● **Work to complete**
What the answer must contain is every line of the records, exactly, with no pictures.

● **Exercise inputs**

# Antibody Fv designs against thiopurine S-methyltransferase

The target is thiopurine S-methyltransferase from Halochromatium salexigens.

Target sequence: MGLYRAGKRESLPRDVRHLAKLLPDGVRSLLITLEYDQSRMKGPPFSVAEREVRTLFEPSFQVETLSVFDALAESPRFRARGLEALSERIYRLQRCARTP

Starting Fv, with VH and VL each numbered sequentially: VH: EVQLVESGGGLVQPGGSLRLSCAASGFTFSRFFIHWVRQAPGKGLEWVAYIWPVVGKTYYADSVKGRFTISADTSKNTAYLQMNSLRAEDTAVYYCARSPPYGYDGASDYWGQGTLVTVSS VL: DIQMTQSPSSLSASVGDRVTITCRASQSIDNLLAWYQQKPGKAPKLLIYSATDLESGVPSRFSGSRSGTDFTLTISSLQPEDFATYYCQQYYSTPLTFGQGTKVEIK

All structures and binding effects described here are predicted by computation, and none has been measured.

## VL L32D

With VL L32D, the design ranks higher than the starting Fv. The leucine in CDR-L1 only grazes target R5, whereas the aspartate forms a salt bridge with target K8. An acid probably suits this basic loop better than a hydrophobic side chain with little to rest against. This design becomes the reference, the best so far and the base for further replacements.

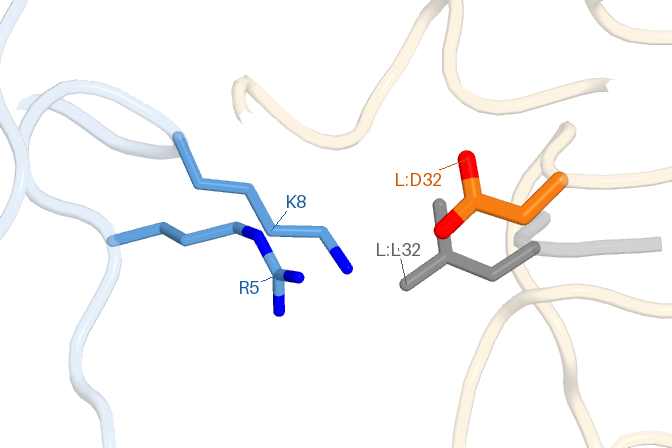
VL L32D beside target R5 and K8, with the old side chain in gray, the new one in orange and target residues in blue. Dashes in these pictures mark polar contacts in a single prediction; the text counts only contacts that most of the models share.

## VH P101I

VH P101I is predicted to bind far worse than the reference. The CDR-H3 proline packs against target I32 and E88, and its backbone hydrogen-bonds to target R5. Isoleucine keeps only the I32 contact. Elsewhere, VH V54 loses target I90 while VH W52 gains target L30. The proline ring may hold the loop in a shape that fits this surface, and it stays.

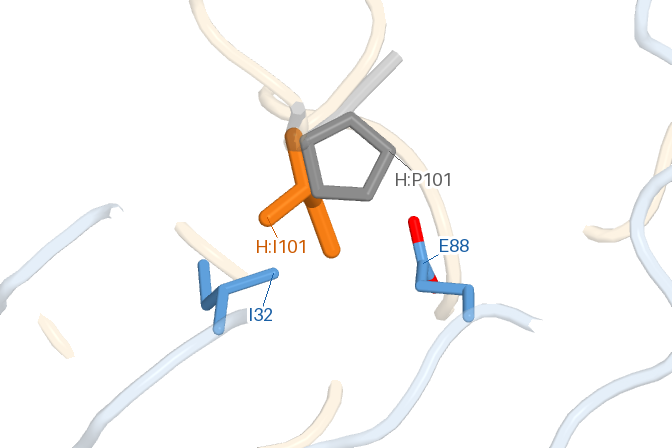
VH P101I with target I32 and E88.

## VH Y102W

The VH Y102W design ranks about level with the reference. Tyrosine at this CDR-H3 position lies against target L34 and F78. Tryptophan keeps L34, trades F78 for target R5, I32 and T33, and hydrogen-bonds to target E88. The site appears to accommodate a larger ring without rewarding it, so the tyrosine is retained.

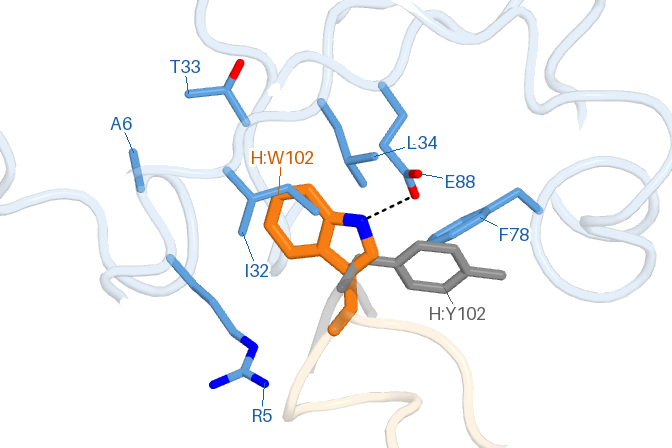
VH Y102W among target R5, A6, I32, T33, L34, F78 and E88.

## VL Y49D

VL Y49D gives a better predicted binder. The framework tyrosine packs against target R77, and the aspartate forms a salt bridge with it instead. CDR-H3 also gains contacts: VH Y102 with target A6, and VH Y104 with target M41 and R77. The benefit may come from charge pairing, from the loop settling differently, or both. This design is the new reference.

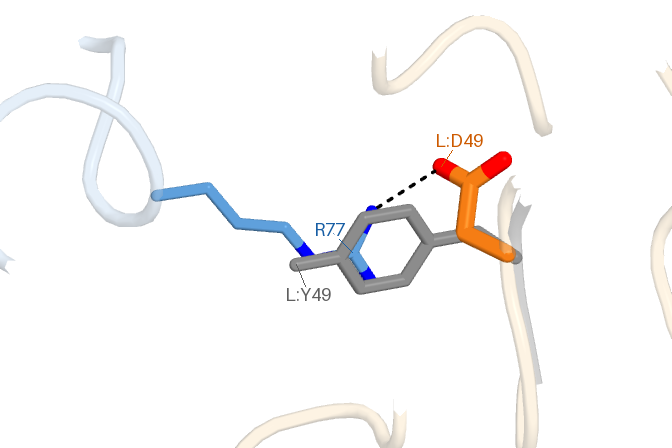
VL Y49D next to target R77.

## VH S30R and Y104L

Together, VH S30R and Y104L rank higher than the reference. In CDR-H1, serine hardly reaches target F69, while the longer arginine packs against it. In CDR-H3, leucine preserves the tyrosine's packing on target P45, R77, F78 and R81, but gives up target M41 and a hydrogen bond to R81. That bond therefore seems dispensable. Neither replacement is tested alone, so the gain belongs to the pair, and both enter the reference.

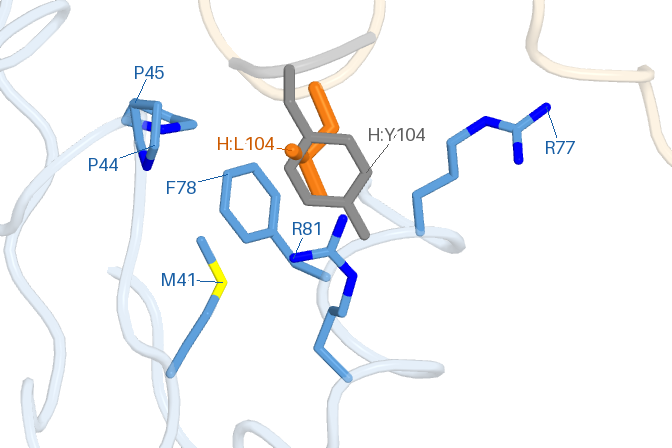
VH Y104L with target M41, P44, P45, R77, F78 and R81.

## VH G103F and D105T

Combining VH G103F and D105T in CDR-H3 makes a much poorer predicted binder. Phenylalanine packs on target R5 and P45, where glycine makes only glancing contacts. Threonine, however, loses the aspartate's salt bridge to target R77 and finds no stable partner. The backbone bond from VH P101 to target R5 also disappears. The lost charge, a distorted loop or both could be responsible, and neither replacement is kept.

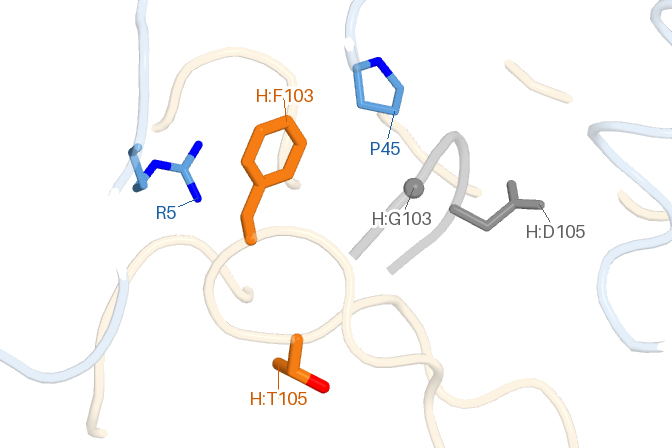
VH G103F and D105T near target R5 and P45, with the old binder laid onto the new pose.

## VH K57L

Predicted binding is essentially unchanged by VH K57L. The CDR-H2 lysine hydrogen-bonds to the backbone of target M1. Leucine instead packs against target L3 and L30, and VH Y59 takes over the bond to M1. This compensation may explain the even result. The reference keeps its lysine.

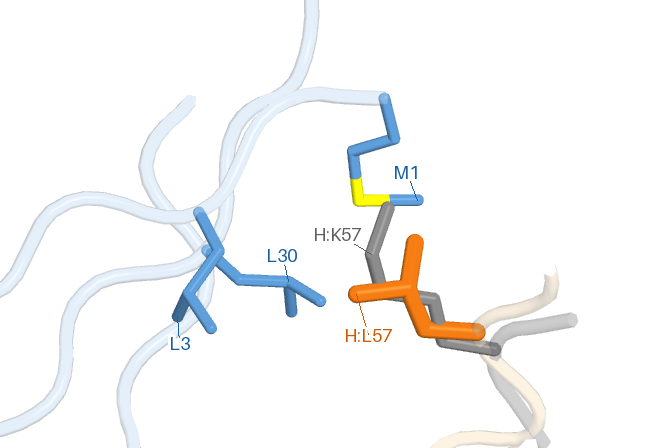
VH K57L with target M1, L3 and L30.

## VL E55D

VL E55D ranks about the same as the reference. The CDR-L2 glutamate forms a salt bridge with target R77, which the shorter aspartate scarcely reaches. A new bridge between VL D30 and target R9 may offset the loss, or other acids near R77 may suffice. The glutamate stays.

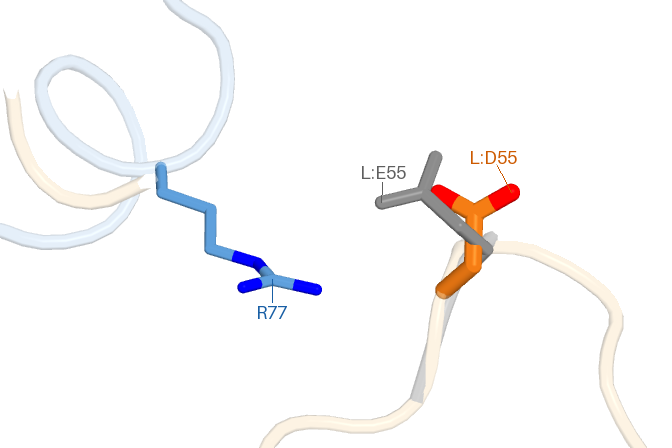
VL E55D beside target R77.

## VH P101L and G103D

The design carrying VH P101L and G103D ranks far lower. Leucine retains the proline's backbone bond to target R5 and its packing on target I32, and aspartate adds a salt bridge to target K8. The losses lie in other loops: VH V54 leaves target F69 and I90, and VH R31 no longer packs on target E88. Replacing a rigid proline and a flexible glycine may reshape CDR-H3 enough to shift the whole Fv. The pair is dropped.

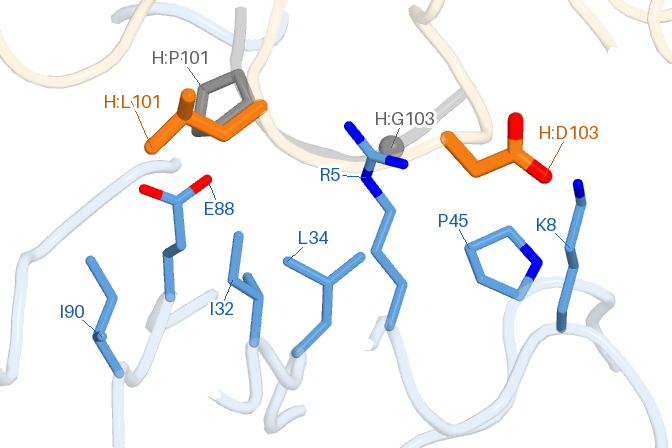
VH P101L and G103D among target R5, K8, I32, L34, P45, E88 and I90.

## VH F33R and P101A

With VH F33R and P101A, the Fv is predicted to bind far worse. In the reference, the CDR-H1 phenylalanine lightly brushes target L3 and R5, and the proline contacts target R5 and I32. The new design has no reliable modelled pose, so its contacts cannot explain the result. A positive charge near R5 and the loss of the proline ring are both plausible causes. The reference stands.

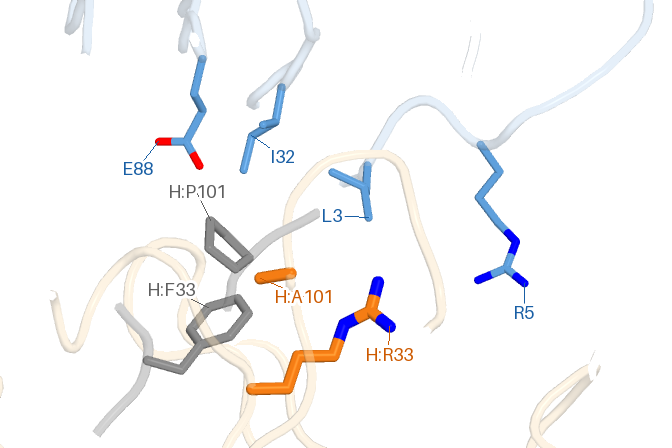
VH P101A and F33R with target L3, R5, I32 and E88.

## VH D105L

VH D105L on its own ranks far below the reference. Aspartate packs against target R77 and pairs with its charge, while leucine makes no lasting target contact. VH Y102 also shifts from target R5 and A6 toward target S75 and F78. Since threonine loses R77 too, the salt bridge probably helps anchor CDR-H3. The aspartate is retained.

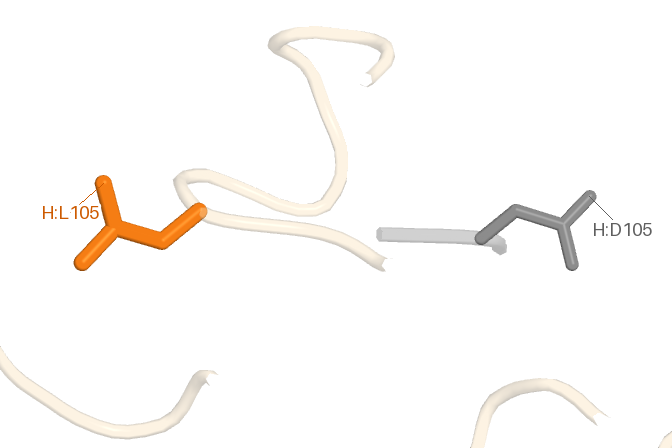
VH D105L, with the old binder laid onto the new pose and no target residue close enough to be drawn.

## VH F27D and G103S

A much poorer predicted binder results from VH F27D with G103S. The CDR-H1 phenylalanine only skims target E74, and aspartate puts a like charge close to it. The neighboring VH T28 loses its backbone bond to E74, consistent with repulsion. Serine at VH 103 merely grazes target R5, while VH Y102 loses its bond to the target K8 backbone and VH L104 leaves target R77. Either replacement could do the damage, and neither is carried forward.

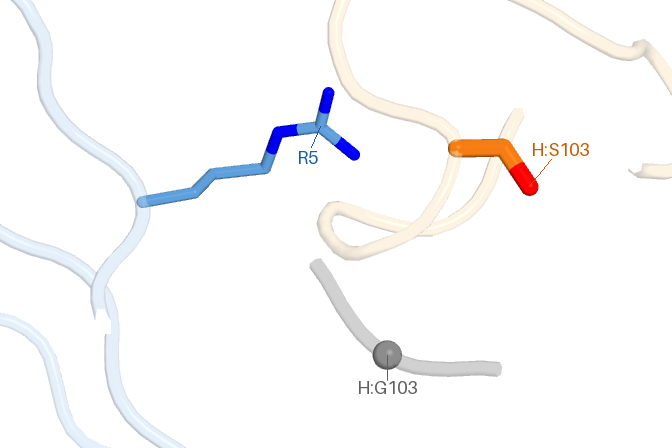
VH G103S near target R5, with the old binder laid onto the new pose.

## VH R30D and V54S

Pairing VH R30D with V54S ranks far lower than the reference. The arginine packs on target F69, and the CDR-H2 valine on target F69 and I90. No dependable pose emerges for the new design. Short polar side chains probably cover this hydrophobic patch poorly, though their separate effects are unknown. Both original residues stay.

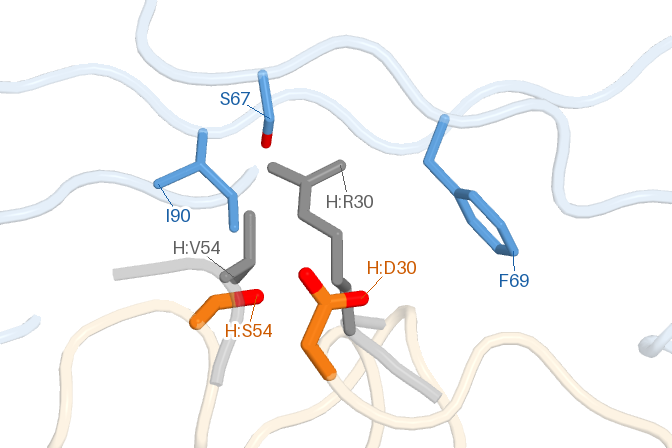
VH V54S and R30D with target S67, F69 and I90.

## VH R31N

● **Response below**
# Antibody Fv designs against thiopurine S-methyltransferase

The target is thiopurine S-methyltransferase from Halochromatium salexigens.

Target sequence: MGLYRAGKRESLPRDVRHLAKLLPDGVRSLLITLEYDQSRMKGPPFSVAEREVRTLFEPSFQVETLSVFDALAESPRFRARGLEALSERIYRLQRCARTP

Starting Fv, with VH and VL each numbered sequentially: VH: EVQLVESGGGLVQPGGSLRLSCAASGFTFSRFFIHWVRQAPGKGLEWVAYIWPVVGKTYYADSVKGRFTISADTSKNTAYLQMNSLRAEDTAVYYCARSPPYGYDGASDYWGQGTLVTVSS VL: DIQMTQSPSSLSASVGDRVTITCRASQSIDNLLAWYQQKPGKAPKLLIYSATDLESGVPSRFSGSRSGTDFTLTISSLQPEDFATYYCQQYYSTPLTFGQGTKVEIK

All structures and binding effects described here are predicted by computation, and none has been measured.

## VL L32D

With VL L32D, the design ranks higher than the starting Fv. The leucine in CDR-L1 only grazes target R5, whereas the aspartate forms a salt bridge with target K8. An acid probably suits this basic loop better than a hydrophobic side chain with little to rest against. This design becomes the reference, the best so far and the base for further replacements.

VL L32D beside target R5 and K8, with the old side chain in gray, the new one in orange and target residues in blue. Dashes in these pictures mark polar contacts in a single prediction; the text counts only contacts that most of the models share.

## VH P101I

VH P101I is predicted to bind far worse than the reference. The CDR-H3 proline packs against target I32 and E88, and its backbone hydrogen-bonds to target R5. Isoleucine keeps only the I32 contact. Elsewhere, VH V54 loses target I90 while VH W52 gains target L30. The proline ring may hold the loop in a shape that fits this surface, and it stays.

VH P101I with target I32 and E88.

## VH Y102W

The VH Y102W design ranks about level with the reference. Tyrosine at this CDR-H3 position lies against target L34 and F78. Tryptophan keeps L34, trades F78 for target R5, I32 and T33, and hydrogen-bonds to target E88. The site appears to accommodate a larger ring without rewarding it, so the tyrosine is retained.

VH Y102W among target R5, A6, I32, T33, L34, F78 and E88.

## VL Y49D

VL Y49D gives a better predicted binder. The framework tyrosine packs against target R77, and the aspartate forms a salt bridge with it instead. CDR-H3 also gains contacts: VH Y102 with target A6, and VH Y104 with target M41 and R77. The benefit may come from charge pairing, from the loop settling differently, or both. This design is the new reference.

VL Y49D next to target R77.

## VH S30R and Y104L

Together, VH S30R and Y104L rank higher than the reference. In CDR-H1, serine hardly reaches target F69, while the longer arginine packs against it. In CDR-H3, leucine preserves the tyrosine's packing on target P45, R77, F78 and R81, but gives up target M41 and a hydrogen bond to R81. That bond therefore seems dispensable. Neither replacement is tested alone, so the gain belongs to the pair, and both enter the reference.

VH Y104L with target M41, P44, P45, R77, F78 and R81.

## VH G103F and D105T

Combining VH G103F and D105T in CDR-H3 makes a much poorer predicted binder. Phenylalanine packs on target R5 and P45, where glycine makes only glancing contacts. Threonine, however, loses the aspartate's salt bridge to target R77 and finds no stable partner. The backbone bond from VH P101 to target R5 also disappears. The lost charge, a distorted loop or both could be responsible, and neither replacement is kept.

VH G103F and D105T near target R5 and P45, with the old binder laid onto the new pose.

## VH K57L

Predicted binding is essentially unchanged by VH K57L. The CDR-H2 lysine hydrogen-bonds to the backbone of target M1. Leucine instead packs against target L3 and L30, and VH Y59 takes over the bond to M1. This compensation may explain the even result. The reference keeps its lysine.

VH K57L with target M1, L3 and L30.

## VL E55D

VL E55D ranks about the same as the reference. The CDR-L2 glutamate forms a salt bridge with target R77, which the shorter aspartate scarcely reaches. A new bridge between VL D30 and target R9 may offset the loss, or other acids near R77 may suffice. The glutamate stays.

VL E55D beside target R77.

## VH P101L and G103D

The design carrying VH P101L and G103D ranks far lower. Leucine retains the proline's backbone bond to target R5 and its packing on target I32, and aspartate adds a salt bridge to target K8. The losses lie in other loops: VH V54 leaves target F69 and I90, and VH R31 no longer packs on target E88. Replacing a rigid proline and a flexible glycine may reshape CDR-H3 enough to shift the whole Fv. The pair is dropped.

VH P101L and G103D among target R5, K8, I32, L34, P45, E88 and I90.

## VH F33R and P101A

With VH F33R and P101A, the Fv is predicted to bind far worse. In the reference, the CDR-H1 phenylalanine lightly brushes target L3 and R5, and the proline contacts target R5 and I32. The new design has no reliable modelled pose, so its contacts cannot explain the result. A positive charge near R5 and the loss of the proline ring are both plausible causes. The reference stands.

VH P101A and F33R with target L3, R5, I32 and E88.

## VH D105L

VH D105L on its own ranks far below the reference. Aspartate packs against target R77 and pairs with its charge, while leucine makes no lasting target contact. VH Y102 also shifts from target R5 and A6 toward target S75 and F78. Since threonine loses R77 too, the salt bridge probably helps anchor CDR-H3. The aspartate is retained.

VH D105L, with the old binder laid onto the new pose and no target residue close enough to be drawn.

## VH F27D and G103S

A much poorer predicted binder results from VH F27D with G103S. The CDR-H1 phenylalanine only skims target E74, and aspartate puts a like charge close to it. The neighboring VH T28 loses its backbone bond to E74, consistent with repulsion. Serine at VH 103 merely grazes target R5, while VH Y102 loses its bond to the target K8 backbone and VH L104 leaves target R77. Either replacement could do the damage, and neither is carried forward.

VH G103S near target R5, with the old binder laid onto the new pose.

## VH R30D and V54S

Pairing VH R30D with V54S ranks far lower than the reference. The arginine packs on target F69, and the CDR-H2 valine on target F69 and I90. No dependable pose emerges for the new design. Short polar side chains probably cover this hydrophobic patch poorly, though their separate effects are unknown. Both original residues stay.

VH V54S and R30D with target S67, F69 and I90.

## VH R31N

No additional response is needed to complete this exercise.